WHAT YOU NEED TO DO
Send back the entries exactly as they were given.

(Dataset records)
========================================================================

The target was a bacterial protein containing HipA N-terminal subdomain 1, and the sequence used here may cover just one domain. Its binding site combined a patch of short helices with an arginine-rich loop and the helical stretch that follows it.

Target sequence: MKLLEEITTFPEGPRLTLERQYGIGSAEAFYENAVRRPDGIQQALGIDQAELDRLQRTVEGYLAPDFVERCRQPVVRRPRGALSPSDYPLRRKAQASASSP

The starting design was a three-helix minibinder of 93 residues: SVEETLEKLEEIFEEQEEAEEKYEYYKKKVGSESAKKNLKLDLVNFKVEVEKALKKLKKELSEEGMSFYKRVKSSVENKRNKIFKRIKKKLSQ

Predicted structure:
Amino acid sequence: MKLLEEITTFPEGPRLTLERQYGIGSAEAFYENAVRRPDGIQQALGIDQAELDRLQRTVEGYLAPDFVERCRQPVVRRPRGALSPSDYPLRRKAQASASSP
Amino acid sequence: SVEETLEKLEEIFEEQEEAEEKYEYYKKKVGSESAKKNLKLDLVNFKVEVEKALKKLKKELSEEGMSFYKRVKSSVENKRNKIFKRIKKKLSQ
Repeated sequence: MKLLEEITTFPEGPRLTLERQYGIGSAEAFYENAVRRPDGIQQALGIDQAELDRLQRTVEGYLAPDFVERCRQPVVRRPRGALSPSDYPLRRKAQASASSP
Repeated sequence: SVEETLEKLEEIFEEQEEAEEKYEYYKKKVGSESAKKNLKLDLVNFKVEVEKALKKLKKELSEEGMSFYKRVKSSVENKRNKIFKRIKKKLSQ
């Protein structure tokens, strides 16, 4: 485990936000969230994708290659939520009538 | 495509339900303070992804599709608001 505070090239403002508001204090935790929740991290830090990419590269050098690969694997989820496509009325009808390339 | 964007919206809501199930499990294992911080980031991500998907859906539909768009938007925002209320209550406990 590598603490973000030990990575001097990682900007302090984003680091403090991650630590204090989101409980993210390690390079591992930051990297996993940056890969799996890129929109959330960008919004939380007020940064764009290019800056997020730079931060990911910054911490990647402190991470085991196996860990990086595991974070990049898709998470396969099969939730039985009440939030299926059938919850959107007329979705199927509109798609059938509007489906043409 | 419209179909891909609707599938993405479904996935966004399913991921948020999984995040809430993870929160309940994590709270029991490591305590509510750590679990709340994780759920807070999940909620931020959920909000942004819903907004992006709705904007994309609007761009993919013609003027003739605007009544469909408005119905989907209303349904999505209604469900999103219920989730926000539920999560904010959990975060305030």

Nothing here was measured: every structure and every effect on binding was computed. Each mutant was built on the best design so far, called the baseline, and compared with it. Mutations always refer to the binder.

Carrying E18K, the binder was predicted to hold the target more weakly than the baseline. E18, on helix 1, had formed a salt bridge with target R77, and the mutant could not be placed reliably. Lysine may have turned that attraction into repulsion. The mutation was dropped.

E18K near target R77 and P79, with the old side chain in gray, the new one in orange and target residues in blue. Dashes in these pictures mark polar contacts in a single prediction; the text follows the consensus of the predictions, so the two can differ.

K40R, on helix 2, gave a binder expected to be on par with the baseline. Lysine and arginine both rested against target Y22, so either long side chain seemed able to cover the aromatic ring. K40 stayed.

========================================================================

EXERCISE OUTPUT
The target was a bacterial protein containing HipA N-terminal subdomain 1, and the sequence used here may cover just one domain. Its binding site combined a patch of short helices with an arginine-rich loop and the helical stretch that follows it.

Target sequence: MKLLEEITTFPEGPRLTLERQYGIGSAEAFYENAVRRPDGIQQALGIDQAELDRLQRTVEGYLAPDFVERCRQPVVRRPRGALSPSDYPLRRKAQASASSP

The starting design was a three-helix minibinder of 93 residues: SVEETLEKLEEIFEEQEEAEEKYEYYKKKVGSESAKKNLKLDLVNFKVEVEKALKKLKKELSEEGMSFYKRVKSSVENKRNKIFKRIKKKLSQ

Predicted structure:
Amino acid sequence: MKLLEEITTFPEGPRLTLERQYGIGSAEAFYENAVRRPDGIQQALGIDQAELDRLQRTVEGYLAPDFVERCRQPVVRRPRGALSPSDYPLRRKAQASASSP
Amino acid sequence: SVEETLEKLEEIFEEQEEAEEKYEYYKKKVGSESAKKNLKLDLVNFKVEVEKALKKLKKELSEEGMSFYKRVKSSVENKRNKIFKRIKKKLSQ
Repeated sequence: MKLLEEITTFPEGPRLTLERQYGIGSAEAFYENAVRRPDGIQQALGIDQAELDRLQRTVEGYLAPDFVERCRQPVVRRPRGALSPSDYPLRRKAQASASSP
Repeated sequence: SVEETLEKLEEIFEEQEEAEEKYEYYKKKVGSESAKKNLKLDLVNFKVEVEKALKKLKKELSEEGMSFYKRVKSSVENKRNKIFKRIKKKLSQ
């Protein structure tokens, strides 16, 4: 485990936000969230994708290659939520009538 | 495509339900303070992804599709608001 505070090239403002508001204090935790929740991290830090990419590269050098690969694997989820496509009325009808390339 | 964007919206809501199930499990294992911080980031991500998907859906539909768009938007925002209320209550406990 590598603490973000030990990575001097990682900007302090984003680091403090991650630590204090989101409980993210390690390079591992930051990297996993940056890969799996890129929109959330960008919004939380007020940064764009290019800056997020730079931060990911910054911490990647402190991470085991196996860990990086595991974070990049898709998470396969099969939730039985009440939030299926059938919850959107007329979705199927509109798609059938509007489906043409 | 419209179909891909609707599938993405479904996935966004399913991921948020999984995040809430993870929160309940994590709270029991490591305590509510750590679990709340994780759920807070999940909620931020959920909000942004819903907004992006709705904007994309609007761009993919013609003027003739605007009544469909408005119905989907209303349904999505209604469900999103219920989730926000539920999560904010959990975060305030």

Nothing here was measured: every structure and every effect on binding was computed. Each mutant was built on the best design so far, called the baseline, and compared with it. Mutations always refer to the binder.

Carrying E18K, the binder was predicted to hold the target more weakly than the baseline. E18, on helix 1, had formed a salt bridge with target R77, and the mutant could not be placed reliably. Lysine may have turned that attraction into repulsion. The mutation was dropped.

E18K near target R77 and P79, with the old side chain in gray, the new one in orange and target residues in blue. Dashes in these pictures mark polar contacts in a single prediction; the text follows the consensus of the predictions, so the two can differ.

K40R, on helix 2, gave a binder expected to be on par with the baseline. Lysine and arginine both rested against target Y22, so either long side chain seemed able to cover the aromatic ring. K40 stayed.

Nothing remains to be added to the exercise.